Globe-Bürgerentscheid gefährlich?

Leserbrief von Hans A. Graef:
Wie HT-Chef Dr. Haas zurecht feststellt, ist die mangelhafte Bürgerbeteiligung hinsichtlich der unstrittigen 2.Spielstätte ein Negativbeispiel – allerdings tragen für diese Verzögerung die Freilichtspiele und die Stadtspitze die Verantwortung, die mit allen Mitteln versuchten, ihr Hülsmodell durchzuziehen. Durch das demokratische Engagement vieler Bürger und der Haller Architekten, deren kompetente Vorschläge als Impulse abqualifiziert wurden – während Stadtplaner Koch eifrig am noch nicht beschlossenen Entwurf weitergearbeitet hat, liegt nun eine echte Alternative vor. Der Schachzug mit dem Brandschutzbeauftragten führte durch die verdienstvolle Arbeit der Architekten zu einem Remis, und das Urteil der sogenannten neutralen Sachverständigen ist verdienstvoll, aber tendenziös und entspricht trotz vieler kluger Bewertungen einseitig der Vorgabe des Oberbürgermeisters. Insbesondere die hörbar einseitige Abqualifizierung der Bestandsicherung des Globe durch Frau Lange-Tiedje zeugt von mangelnder Neutralität – und weshalb sollten drei Stuttgarter Architekten mehr Sachverstand aufbringen als sechs aus Hall? Dabei ist festzuhalten, dass der Koch-Neubau inzwischen, nicht zuletzt durch den Widerstand der Bevölkerung verschoben und modifiziert, eine machbare und angepasste Option ist mit einigen Qualitäten. Die Außenfassade müsste allerdings geändert werden (Gutachterurteil).

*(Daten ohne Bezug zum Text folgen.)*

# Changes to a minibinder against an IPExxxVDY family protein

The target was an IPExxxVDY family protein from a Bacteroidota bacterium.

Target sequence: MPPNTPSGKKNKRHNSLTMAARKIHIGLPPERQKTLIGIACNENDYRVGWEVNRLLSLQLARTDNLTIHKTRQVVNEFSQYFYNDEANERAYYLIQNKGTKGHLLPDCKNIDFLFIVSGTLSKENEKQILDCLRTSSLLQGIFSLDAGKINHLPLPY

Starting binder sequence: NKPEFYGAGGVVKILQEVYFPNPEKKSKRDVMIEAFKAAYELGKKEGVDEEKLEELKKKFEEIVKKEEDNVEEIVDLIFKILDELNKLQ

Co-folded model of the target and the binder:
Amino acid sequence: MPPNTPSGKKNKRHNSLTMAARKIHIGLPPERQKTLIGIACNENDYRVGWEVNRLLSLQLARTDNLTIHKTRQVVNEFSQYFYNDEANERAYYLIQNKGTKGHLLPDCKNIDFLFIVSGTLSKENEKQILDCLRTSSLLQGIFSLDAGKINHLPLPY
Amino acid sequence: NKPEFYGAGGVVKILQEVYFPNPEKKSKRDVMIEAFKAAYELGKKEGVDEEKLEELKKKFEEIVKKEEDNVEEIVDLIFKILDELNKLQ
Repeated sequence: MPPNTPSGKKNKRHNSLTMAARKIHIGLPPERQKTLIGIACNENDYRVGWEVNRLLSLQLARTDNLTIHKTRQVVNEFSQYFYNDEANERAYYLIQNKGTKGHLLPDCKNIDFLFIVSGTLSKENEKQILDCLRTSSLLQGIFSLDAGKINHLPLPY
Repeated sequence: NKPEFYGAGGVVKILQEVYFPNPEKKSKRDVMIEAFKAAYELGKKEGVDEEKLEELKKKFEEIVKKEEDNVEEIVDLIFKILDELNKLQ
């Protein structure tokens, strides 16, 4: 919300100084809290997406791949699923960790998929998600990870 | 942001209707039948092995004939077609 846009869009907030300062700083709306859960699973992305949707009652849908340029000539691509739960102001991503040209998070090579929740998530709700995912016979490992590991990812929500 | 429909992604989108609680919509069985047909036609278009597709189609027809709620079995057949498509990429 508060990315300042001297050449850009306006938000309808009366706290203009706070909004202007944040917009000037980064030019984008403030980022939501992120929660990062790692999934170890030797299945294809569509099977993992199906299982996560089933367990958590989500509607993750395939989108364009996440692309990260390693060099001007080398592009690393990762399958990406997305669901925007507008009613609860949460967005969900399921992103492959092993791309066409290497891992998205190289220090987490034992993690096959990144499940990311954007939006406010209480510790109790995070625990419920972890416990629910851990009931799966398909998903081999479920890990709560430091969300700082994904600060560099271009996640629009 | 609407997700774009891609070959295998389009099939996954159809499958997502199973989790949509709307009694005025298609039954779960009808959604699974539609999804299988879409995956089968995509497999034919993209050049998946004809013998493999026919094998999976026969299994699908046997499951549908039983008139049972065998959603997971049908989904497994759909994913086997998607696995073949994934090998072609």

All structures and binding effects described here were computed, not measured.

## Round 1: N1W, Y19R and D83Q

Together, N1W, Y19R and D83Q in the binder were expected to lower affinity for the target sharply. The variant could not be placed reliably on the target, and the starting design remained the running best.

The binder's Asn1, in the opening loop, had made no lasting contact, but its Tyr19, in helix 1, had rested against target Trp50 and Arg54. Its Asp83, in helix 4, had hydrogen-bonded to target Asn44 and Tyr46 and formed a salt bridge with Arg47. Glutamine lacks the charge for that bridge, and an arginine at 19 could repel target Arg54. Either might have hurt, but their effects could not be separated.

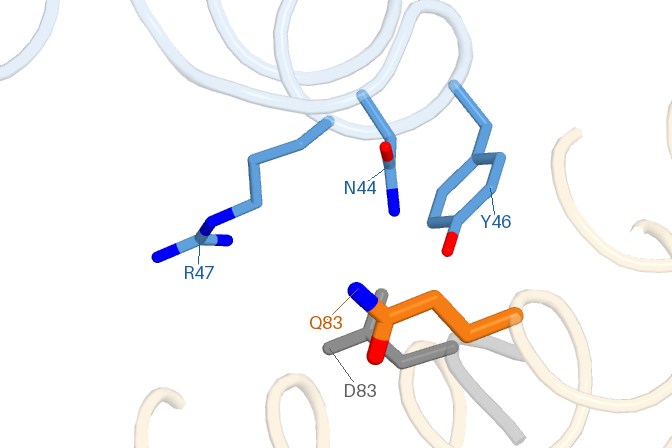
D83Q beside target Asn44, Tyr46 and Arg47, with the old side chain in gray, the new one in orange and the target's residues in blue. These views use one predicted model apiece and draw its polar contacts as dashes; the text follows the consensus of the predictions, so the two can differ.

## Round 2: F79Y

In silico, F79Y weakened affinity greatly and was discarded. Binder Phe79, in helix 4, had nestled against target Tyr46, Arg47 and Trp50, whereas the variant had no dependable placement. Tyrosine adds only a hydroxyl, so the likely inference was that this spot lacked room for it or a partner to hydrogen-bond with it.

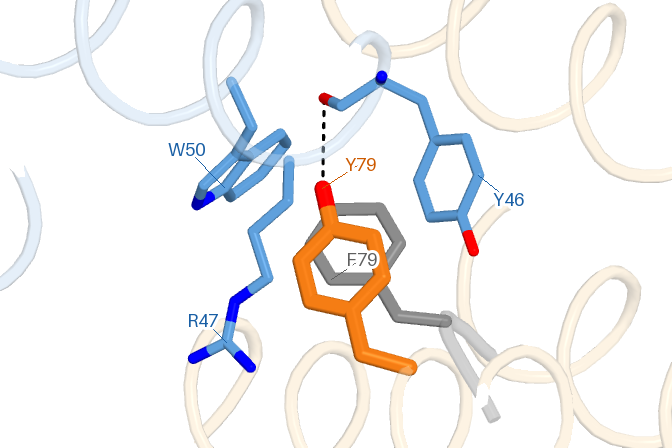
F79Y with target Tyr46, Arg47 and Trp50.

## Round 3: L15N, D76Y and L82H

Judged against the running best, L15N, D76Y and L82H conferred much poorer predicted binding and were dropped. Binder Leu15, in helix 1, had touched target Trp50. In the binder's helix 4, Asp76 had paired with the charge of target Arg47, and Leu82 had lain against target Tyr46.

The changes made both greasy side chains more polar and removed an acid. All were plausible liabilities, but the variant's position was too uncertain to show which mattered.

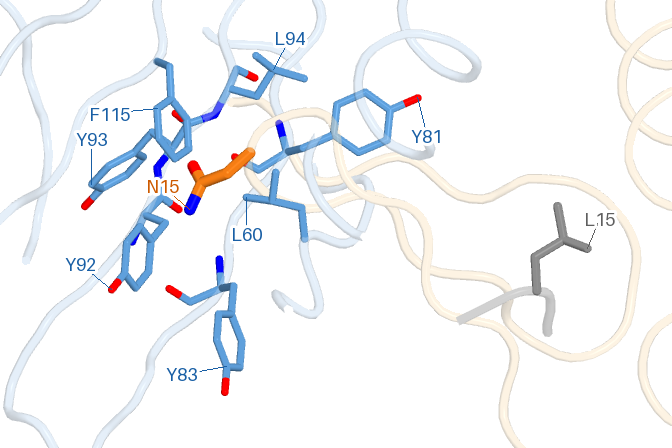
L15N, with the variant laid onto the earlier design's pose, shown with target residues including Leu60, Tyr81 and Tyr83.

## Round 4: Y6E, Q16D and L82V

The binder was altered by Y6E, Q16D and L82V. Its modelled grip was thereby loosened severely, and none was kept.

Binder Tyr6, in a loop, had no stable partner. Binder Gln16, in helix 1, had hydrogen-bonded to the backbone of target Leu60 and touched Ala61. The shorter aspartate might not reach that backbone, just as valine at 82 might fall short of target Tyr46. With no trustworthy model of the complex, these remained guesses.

Nun liegen erstmals zwei fachlich und sachlich vollwertige Modelle vor, über die der Gemeinderat oder auch die Bürgerschaft echt entscheiden können. Auf die Polemik der Honoratiorenparteien mit dem F, das sei undemokratisch oder gar gefährlich (?) und es gehe nur noch um „geprüfte Fakten“, muss man nicht eingehen. OB Pelgrim möchte ich widersprechen es sei nur noch die Frage des Baurechts usw. zu klären. Und weshalb sollte eine finale Entscheidung eine Pseudo-Bürgernähe sein, nachdem erstmals eine reale Abwägung aller Kriterien und Kosten möglich ist? Das Bürgerforum hat einen exakten Kriterienkatalog für beide Modelle erstellt, der nach dem Kultur- und Theaterkonzept, den Bau- und Betriebskosten, dem Flächenverbrauch, einer möglichen Brücke, der Baulogistik, dem Denkmalschutz, der Archäologie (Kellergeschoss), nach Fördermitteln und Sponsoren fragt. Letztlich kann auch die Frage nach dem renovierungsbedürftigen Neubausaal und dem Alleinstellungsmerkmal (Globe) gestellt werden. Oder brauchen wir wirklich ein Eventtheater auf der Kocherinsel?  Ein Bürgerentscheid mit Vergleich aller kulturellen und finanziellen Fakten kann als legitime Option nicht einfach verworfen werden.